Она позвала меня снова. Так явственно, что я смогла определить, откуда исходит призыв.
„Это там!“ — поняла я, когда мы медленно шли к нашей карете.
В сильном волнении я схватила за руку случайного прохожего.
— Что находится вон там? — спросила я его.
То был сущий сатир, пьяный и одетый в какие-то невероятные штаны, сшитые из козлиной шкуры мехом наружу.
Чтобы указать соответствующее направление, мне пришлось выпростать руку из шубы, и она распахнулась. Справа от нас высился Палатин, невдалеке находилась овальная дорожка Большого цирка. Зов шел с юго-востока.
— Там! — повторила я.
Меня била дрожь. Схватив сатира за плечи, я развернула его лицом в нужную сторону, чтоб он видел, куда я указываю. Это создание, как оказалось, немного знало французский. Сатир с явным удовольствием уставился в темноту, сообразив, что я имею в виду. Он ответил с интонацией скорее вопросительной:
— La Terme di Caracalla? [172]
— Нет, не эти бани, — отозвалась я на не очень-то хорошем итальянском. — Что за ними?
— Via Appia? [173]— опять спросил он.
— Ага, — сказала я, — si.
И принялась расспрашивать, куда ведет эта древняя дорога за пределами города.
Мой сатир только пожал плечами. Он утомился и улизнул бы, если бы Асмодей не пресек его попытку бежать. Я снова задала тот же вопрос, на сей раз без слов, одним лишь движением указательного пальца:
— Что там, за городом? Куда эта дорога ведет?
Сатир снова уставился в ночь, щурясь так, словно вправду мог разглядеть то, что я искала. Потом комично обернулся, обошел вокруг меня, поднес грязный палец к лиловым губам, словно собирался открыть страшную тайну, и прошептал:
— La via delle catacombe. [174]
Теперь я знала, где она сейчас находится, где ждет меня, откуда зовет на помощь — из каких-то катакомб за стенами города.
Но почему? Может, она, как и ты, обручена со смертью? И почему в ее безмолвном крике столько боли, столько отчаяния?
Теперь мне нужно снова заснуть. Во сне я буду открыта для зова нашей сестры и, надеюсь, услышу ее, как некогда услышала тебя, дорогая Аш, в твоих безмерных страданиях. Если же я ошибаюсь и ничего не услышу, то на рассвете, когда пробуждаются разбойники и в катакомбах начинает бурлить жизнь, мы поедем на юго-восток. Мы найдем ту нору, ту пещеру, где заживо погребена попавшая в беду ведьма. Как все новенькие ведьмы, она явно считает, что осталась одна-одинешенька в бескрайней вселенной».

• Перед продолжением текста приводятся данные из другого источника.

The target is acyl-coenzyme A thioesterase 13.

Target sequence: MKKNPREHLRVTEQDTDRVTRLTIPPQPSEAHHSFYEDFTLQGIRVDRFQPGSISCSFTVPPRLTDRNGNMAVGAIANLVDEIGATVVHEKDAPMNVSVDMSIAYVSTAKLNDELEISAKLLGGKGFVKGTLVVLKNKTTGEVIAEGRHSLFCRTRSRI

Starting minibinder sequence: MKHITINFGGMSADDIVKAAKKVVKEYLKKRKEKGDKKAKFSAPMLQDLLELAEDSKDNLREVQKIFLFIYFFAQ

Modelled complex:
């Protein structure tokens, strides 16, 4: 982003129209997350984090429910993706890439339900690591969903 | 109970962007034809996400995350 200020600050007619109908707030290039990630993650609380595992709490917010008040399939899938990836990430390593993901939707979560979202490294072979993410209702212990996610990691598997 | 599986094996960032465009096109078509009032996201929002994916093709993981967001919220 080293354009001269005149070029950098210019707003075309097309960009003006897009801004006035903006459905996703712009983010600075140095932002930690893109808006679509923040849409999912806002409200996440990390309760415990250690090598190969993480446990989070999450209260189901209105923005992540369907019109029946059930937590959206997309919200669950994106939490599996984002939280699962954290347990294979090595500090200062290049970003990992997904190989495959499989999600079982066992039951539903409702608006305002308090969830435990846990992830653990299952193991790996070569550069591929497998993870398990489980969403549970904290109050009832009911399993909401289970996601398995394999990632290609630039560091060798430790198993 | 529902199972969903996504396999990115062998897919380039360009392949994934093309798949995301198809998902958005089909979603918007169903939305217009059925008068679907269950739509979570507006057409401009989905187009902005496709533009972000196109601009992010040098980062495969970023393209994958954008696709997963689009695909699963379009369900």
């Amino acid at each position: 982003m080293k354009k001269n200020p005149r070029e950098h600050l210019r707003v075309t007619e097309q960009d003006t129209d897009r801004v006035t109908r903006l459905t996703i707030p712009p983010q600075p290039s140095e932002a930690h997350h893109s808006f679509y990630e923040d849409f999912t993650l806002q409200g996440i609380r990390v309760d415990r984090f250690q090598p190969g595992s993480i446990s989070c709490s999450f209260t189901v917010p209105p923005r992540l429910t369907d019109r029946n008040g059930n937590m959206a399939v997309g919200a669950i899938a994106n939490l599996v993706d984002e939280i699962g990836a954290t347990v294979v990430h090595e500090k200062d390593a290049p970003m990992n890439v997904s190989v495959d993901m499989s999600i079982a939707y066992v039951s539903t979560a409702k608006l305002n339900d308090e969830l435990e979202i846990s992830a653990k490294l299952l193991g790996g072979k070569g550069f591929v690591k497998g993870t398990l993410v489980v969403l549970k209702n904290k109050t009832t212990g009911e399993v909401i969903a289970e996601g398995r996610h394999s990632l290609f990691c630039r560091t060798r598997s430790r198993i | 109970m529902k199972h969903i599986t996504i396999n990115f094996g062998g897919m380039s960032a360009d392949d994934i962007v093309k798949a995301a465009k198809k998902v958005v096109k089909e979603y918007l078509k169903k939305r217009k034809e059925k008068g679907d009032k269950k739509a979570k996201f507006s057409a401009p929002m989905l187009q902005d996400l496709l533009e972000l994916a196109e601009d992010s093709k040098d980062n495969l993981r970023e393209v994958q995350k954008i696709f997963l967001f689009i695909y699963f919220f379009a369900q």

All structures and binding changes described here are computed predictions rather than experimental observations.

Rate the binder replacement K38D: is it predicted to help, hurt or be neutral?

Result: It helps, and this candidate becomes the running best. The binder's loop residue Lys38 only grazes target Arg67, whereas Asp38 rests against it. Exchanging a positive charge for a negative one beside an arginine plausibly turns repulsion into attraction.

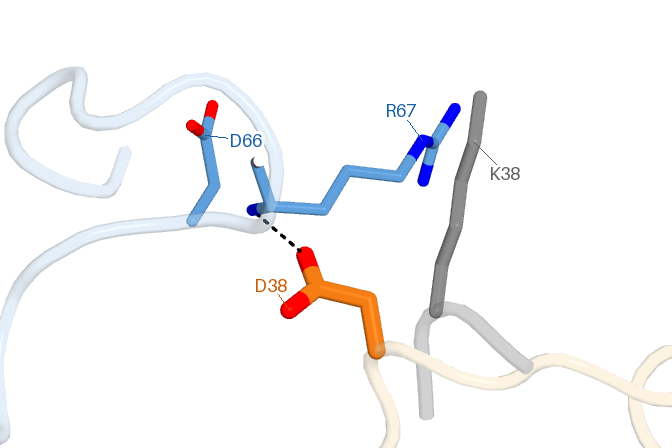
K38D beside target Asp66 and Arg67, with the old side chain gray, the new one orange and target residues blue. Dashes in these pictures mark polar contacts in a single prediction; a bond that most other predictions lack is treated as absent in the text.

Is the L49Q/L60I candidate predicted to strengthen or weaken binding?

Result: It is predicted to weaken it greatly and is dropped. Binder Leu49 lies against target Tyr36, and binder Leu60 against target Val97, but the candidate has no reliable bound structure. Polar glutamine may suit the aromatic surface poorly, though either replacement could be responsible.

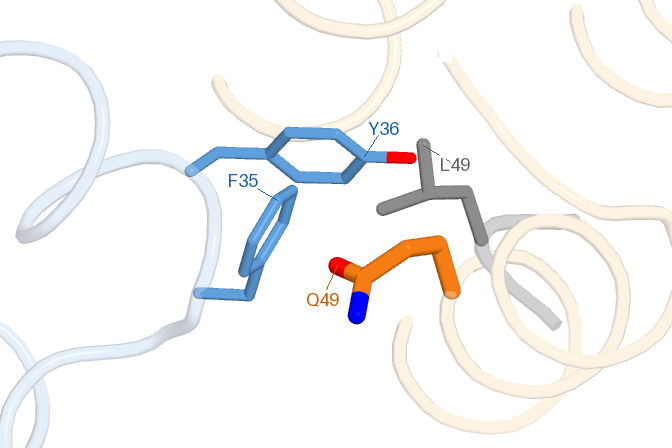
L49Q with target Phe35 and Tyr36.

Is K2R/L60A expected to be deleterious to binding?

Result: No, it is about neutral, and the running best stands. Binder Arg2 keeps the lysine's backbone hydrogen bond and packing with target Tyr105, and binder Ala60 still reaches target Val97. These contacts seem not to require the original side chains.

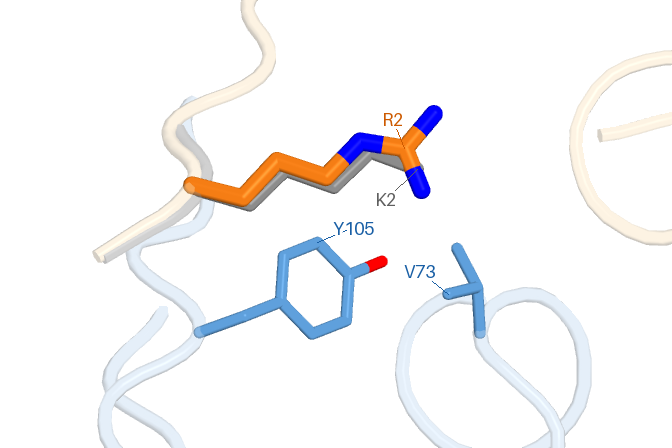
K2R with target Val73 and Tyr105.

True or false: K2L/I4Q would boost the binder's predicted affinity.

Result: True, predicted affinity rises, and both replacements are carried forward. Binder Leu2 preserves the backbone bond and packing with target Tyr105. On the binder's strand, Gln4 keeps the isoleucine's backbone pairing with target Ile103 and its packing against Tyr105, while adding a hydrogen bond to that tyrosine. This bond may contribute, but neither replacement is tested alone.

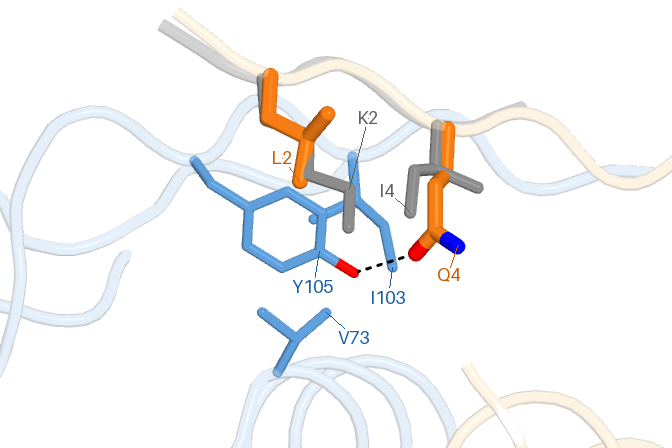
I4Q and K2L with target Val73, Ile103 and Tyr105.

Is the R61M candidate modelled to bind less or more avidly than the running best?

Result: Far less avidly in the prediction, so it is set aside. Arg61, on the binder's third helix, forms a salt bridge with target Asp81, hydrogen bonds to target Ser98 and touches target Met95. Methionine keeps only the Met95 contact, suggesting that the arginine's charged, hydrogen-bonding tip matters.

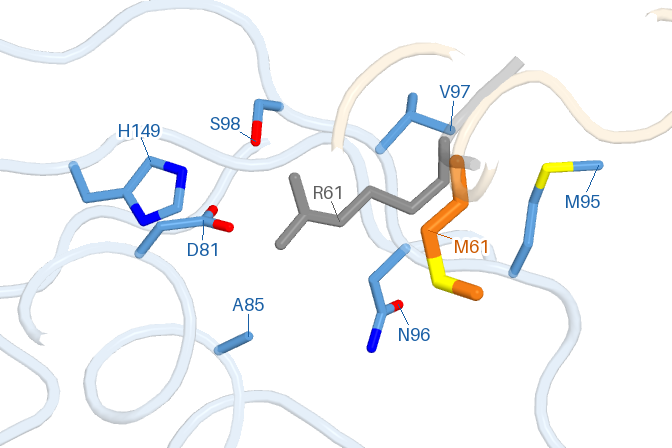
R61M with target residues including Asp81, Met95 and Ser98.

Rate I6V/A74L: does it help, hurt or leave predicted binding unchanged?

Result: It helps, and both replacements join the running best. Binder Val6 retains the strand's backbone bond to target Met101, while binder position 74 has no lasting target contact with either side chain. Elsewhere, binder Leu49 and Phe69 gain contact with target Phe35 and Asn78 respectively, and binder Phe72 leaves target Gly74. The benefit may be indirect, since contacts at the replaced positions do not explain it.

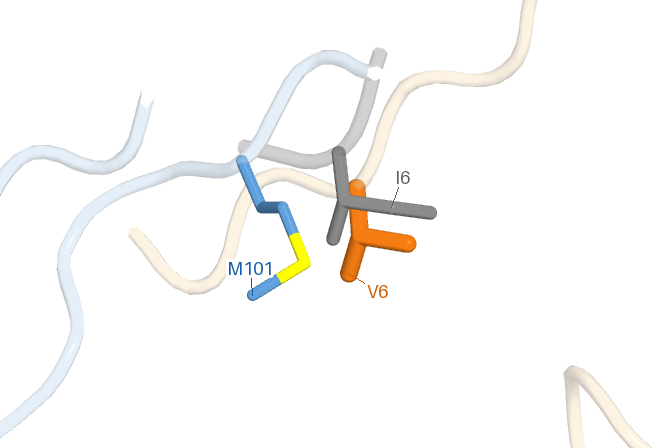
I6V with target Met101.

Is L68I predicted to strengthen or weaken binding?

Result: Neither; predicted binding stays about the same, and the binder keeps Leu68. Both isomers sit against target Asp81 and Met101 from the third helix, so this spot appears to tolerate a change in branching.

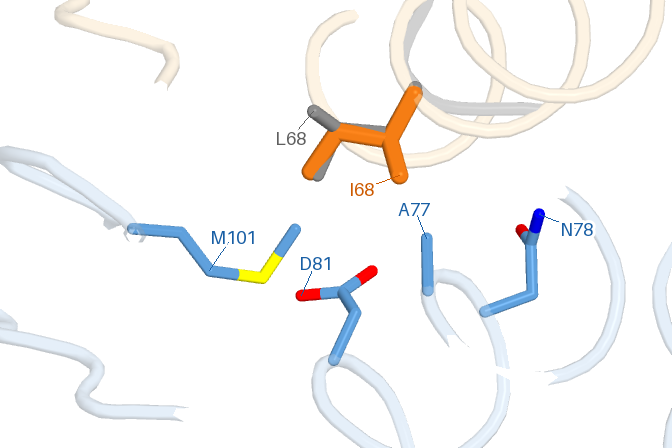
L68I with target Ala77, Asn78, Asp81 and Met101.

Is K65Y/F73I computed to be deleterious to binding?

Мы с Каликсто покинули Гавану и отправились в плавание, которое предполагалось весьма недолгим. В конце его мы рассчитывали встретить и Себастьяну и тех, с кем она отплыла из Неаполя много месяцев назад. Они решили плыть на Кубу случайно, это было простое совпадение. Себастьяна и ее спутники выехали из Рима на юг, в Неаполь, и там узнали, что некий испанский корабль вот-вот отправится оттуда в Гавану. «Гавана» — это слово Себастьяна запишет в свою книгу значительно позже.
«Узнав, что есть возможность уплыть из Неаполя в Гавану, я вспомнила о двух письмах, полученных недавно, еще до того, как мы с Асмодеем покинули Враний Дол. Помнится, одно то, что письма пришли с Кубы, удивило меня. Их прислал некий монах, проживающий в кубинской столице (на самом деле этот мерзавец Бру имел не большее отношение к монашеству, чем я сама). Он узнал обо мне и, что еще более удивительно, о тебе от Герцогини. Она пала духом после всех своих недавних потерь и выболтала секреты, которые ей следовало бы хранить получше. Она наверняка полагала, что Бру — один из наших, что он принадлежит к миру теней и сохранит в тайне все, что Герцогиня ему открыла.